**TASK TO CARRY OUT**
Whatever precedes the line containing "## Round 12: Phe32Ile" is not copied; that line and every line after it through the final one below are copied exactly, except pictures.

**SOURCE DATA**
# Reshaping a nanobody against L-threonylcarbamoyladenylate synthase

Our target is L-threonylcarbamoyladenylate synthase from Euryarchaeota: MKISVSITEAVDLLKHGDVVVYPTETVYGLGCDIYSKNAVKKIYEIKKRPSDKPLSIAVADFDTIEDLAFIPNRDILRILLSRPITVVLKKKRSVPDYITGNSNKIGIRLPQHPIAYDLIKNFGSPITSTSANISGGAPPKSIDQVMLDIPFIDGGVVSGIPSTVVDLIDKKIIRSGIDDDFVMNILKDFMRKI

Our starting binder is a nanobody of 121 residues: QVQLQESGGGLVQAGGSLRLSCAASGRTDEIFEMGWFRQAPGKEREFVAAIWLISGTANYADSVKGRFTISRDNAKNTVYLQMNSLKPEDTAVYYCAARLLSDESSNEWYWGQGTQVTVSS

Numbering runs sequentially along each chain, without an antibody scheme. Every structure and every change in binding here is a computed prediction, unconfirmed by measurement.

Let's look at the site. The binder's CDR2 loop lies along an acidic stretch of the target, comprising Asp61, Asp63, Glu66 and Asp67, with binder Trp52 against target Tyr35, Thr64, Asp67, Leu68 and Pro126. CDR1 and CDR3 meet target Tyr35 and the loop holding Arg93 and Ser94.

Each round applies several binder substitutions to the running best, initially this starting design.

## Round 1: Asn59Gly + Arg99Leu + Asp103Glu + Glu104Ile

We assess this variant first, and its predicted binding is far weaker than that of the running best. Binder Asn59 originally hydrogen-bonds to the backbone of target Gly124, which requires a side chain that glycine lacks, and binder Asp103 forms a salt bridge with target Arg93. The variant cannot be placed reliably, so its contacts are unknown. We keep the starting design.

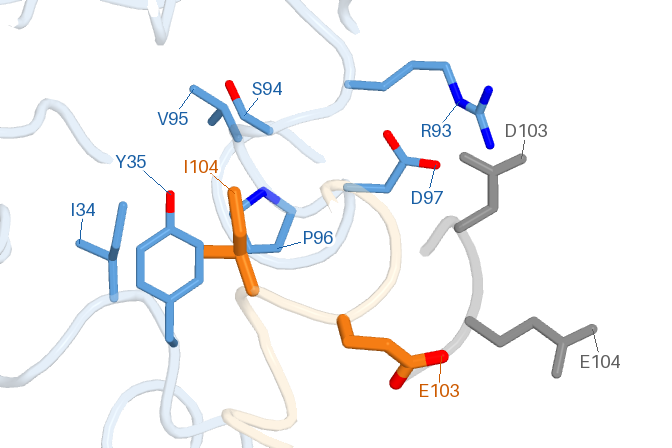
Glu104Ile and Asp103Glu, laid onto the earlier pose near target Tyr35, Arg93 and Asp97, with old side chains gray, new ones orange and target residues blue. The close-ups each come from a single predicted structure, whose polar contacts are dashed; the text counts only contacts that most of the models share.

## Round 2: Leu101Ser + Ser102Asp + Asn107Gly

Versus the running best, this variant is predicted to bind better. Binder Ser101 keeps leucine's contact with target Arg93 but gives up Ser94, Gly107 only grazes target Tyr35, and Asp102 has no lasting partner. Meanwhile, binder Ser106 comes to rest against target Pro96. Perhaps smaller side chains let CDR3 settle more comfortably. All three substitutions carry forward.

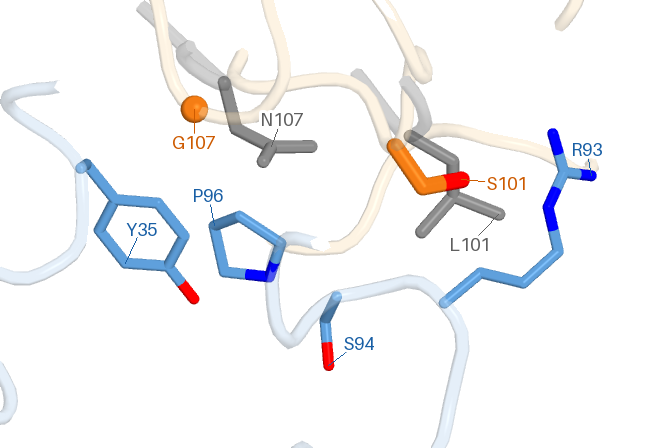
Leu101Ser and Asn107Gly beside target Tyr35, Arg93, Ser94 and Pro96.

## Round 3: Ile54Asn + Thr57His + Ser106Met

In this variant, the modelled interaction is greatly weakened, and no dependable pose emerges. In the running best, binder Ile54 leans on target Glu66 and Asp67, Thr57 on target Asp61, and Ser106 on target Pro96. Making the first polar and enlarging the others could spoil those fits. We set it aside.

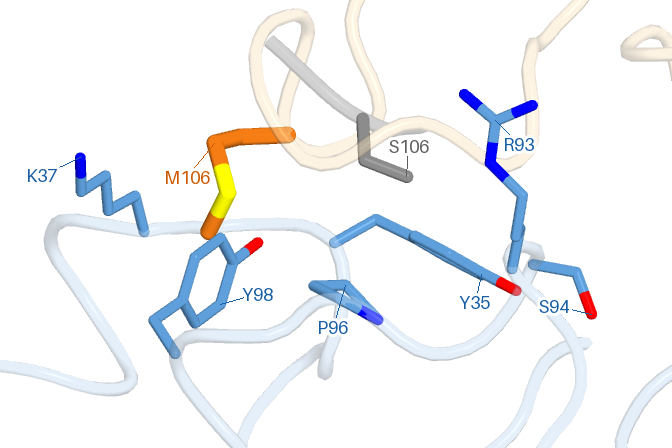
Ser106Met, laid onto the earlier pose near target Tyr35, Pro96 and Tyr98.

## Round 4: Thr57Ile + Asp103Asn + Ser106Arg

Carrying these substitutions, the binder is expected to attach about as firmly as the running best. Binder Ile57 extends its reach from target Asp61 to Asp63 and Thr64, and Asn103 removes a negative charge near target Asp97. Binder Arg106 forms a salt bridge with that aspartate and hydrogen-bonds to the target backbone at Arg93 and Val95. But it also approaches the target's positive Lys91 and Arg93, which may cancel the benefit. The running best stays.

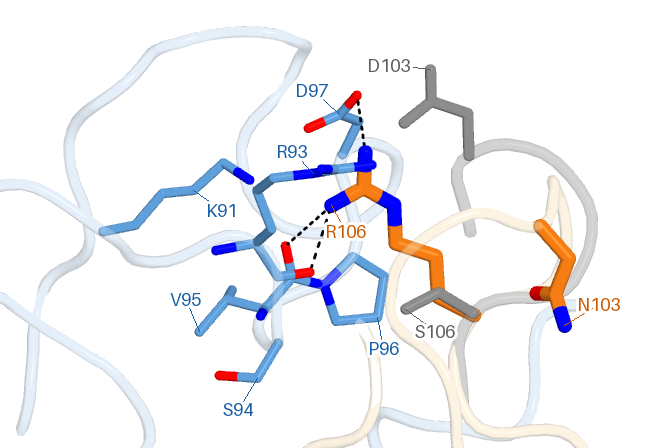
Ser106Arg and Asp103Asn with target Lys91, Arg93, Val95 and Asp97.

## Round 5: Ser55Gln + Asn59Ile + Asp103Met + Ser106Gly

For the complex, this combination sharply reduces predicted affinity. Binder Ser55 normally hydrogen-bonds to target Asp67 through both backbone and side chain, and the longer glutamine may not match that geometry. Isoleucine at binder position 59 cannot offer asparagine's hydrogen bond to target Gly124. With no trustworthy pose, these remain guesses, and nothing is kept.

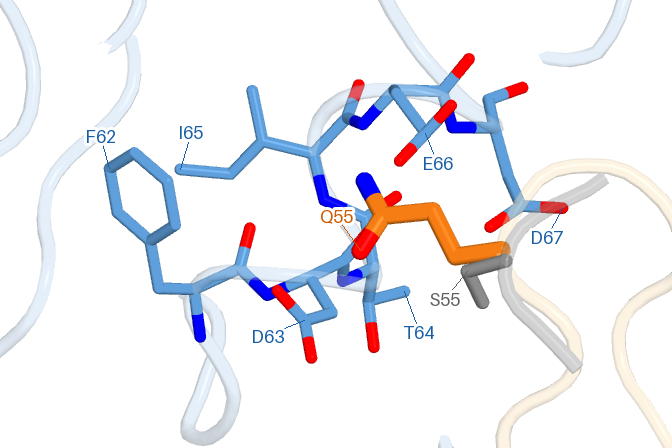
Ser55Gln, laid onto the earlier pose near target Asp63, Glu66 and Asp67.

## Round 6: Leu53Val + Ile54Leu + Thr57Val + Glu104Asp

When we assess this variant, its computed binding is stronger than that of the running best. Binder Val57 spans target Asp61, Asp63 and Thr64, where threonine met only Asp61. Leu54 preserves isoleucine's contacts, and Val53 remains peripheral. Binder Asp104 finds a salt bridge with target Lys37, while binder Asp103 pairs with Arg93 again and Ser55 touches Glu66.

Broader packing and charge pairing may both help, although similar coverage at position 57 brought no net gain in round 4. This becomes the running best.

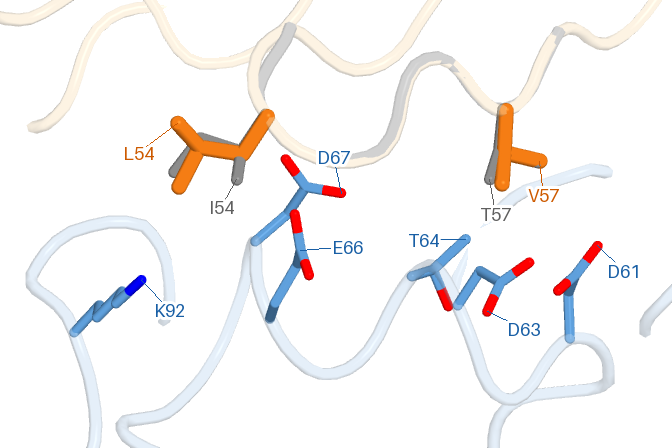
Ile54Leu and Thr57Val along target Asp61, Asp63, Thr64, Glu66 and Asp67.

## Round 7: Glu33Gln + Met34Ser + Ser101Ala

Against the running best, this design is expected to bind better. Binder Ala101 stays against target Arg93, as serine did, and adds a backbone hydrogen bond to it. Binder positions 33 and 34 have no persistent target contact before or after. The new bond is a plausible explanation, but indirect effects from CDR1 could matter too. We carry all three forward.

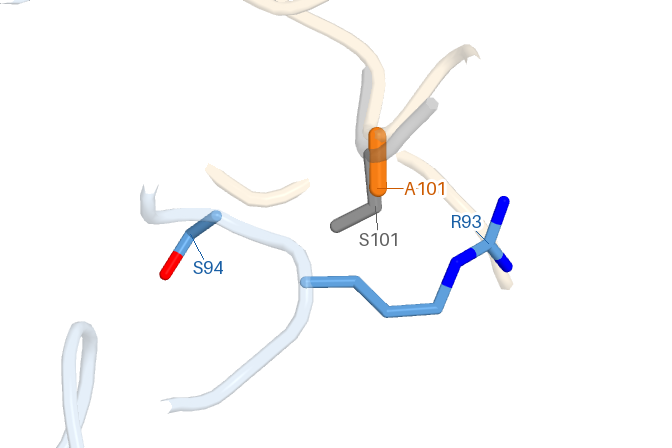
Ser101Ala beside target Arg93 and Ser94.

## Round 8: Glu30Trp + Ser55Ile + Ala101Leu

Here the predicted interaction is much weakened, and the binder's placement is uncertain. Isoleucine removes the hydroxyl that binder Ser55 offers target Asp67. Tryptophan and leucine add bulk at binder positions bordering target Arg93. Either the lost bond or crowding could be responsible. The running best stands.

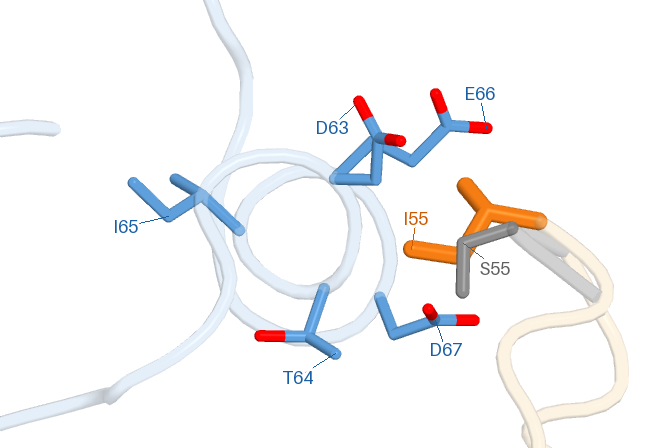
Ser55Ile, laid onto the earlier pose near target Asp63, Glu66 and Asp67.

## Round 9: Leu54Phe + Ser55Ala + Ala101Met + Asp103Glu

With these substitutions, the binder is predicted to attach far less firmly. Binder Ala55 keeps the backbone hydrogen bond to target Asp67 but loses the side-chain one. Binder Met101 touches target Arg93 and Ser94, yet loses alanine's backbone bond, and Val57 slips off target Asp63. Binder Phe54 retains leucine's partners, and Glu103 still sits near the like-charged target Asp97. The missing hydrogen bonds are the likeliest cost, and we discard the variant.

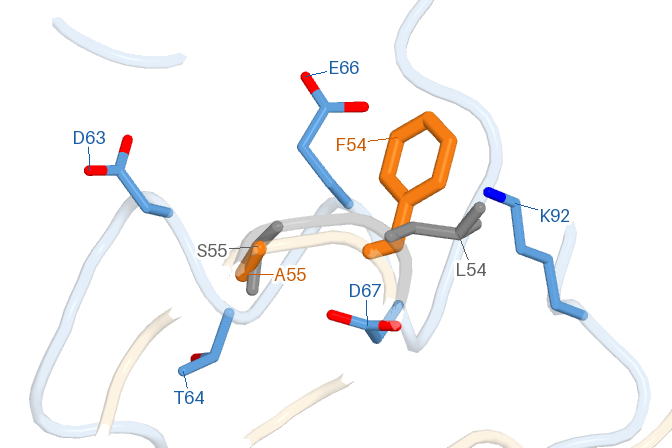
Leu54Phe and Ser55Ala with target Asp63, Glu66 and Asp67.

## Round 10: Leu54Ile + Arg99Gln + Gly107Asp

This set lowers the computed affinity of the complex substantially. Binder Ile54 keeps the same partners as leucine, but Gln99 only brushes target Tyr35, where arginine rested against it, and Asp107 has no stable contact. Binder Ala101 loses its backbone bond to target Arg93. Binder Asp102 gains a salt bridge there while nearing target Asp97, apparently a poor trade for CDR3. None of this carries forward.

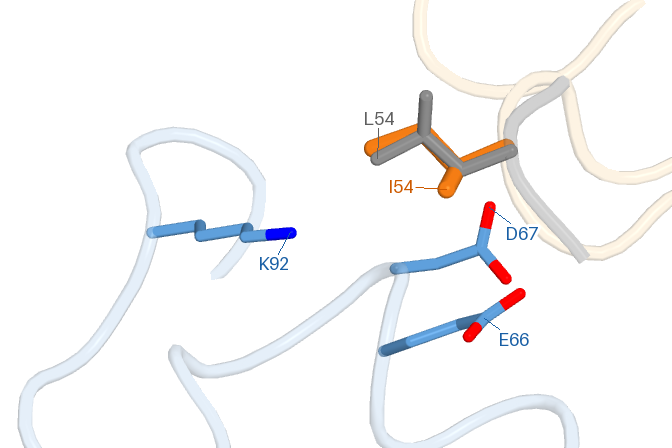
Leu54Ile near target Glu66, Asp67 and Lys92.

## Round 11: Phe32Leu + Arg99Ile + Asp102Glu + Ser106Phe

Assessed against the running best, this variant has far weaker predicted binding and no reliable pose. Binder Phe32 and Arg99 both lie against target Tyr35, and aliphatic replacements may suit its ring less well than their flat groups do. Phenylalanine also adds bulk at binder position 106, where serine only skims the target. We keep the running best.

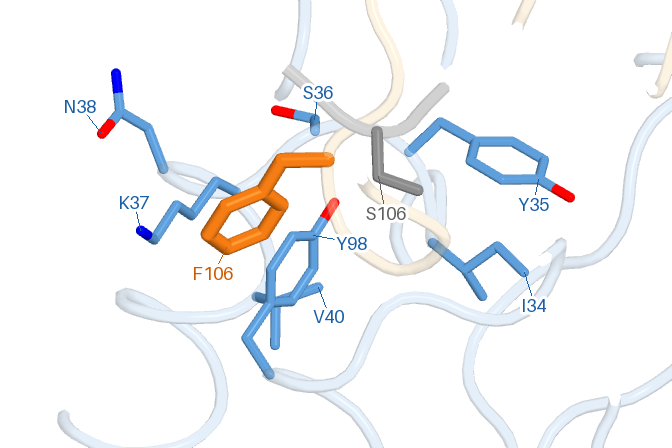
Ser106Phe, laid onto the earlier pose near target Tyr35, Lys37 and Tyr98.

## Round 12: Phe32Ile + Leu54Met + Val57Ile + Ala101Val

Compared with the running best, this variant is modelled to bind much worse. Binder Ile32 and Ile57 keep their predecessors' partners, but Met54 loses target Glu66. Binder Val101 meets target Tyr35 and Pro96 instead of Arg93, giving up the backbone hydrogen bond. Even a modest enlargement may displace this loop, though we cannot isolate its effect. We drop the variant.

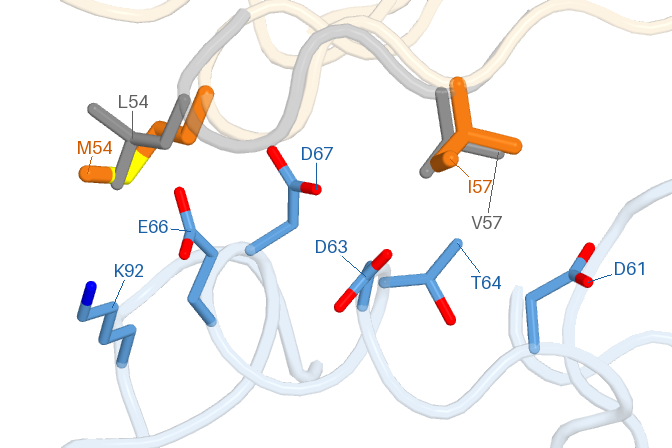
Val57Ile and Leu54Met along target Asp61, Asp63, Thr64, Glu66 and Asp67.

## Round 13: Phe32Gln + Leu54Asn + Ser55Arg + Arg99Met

**EXERCISE SOLUTION**
## Round 12: Phe32Ile + Leu54Met + Val57Ile + Ala101Val

Compared with the running best, this variant is modelled to bind much worse. Binder Ile32 and Ile57 keep their predecessors' partners, but Met54 loses target Glu66. Binder Val101 meets target Tyr35 and Pro96 instead of Arg93, giving up the backbone hydrogen bond. Even a modest enlargement may displace this loop, though we cannot isolate its effect. We drop the variant.

Val57Ile and Leu54Met along target Asp61, Asp63, Thr64, Glu66 and Asp67.

## Round 13: Phe32Gln + Leu54Asn + Ser55Arg + Arg99Met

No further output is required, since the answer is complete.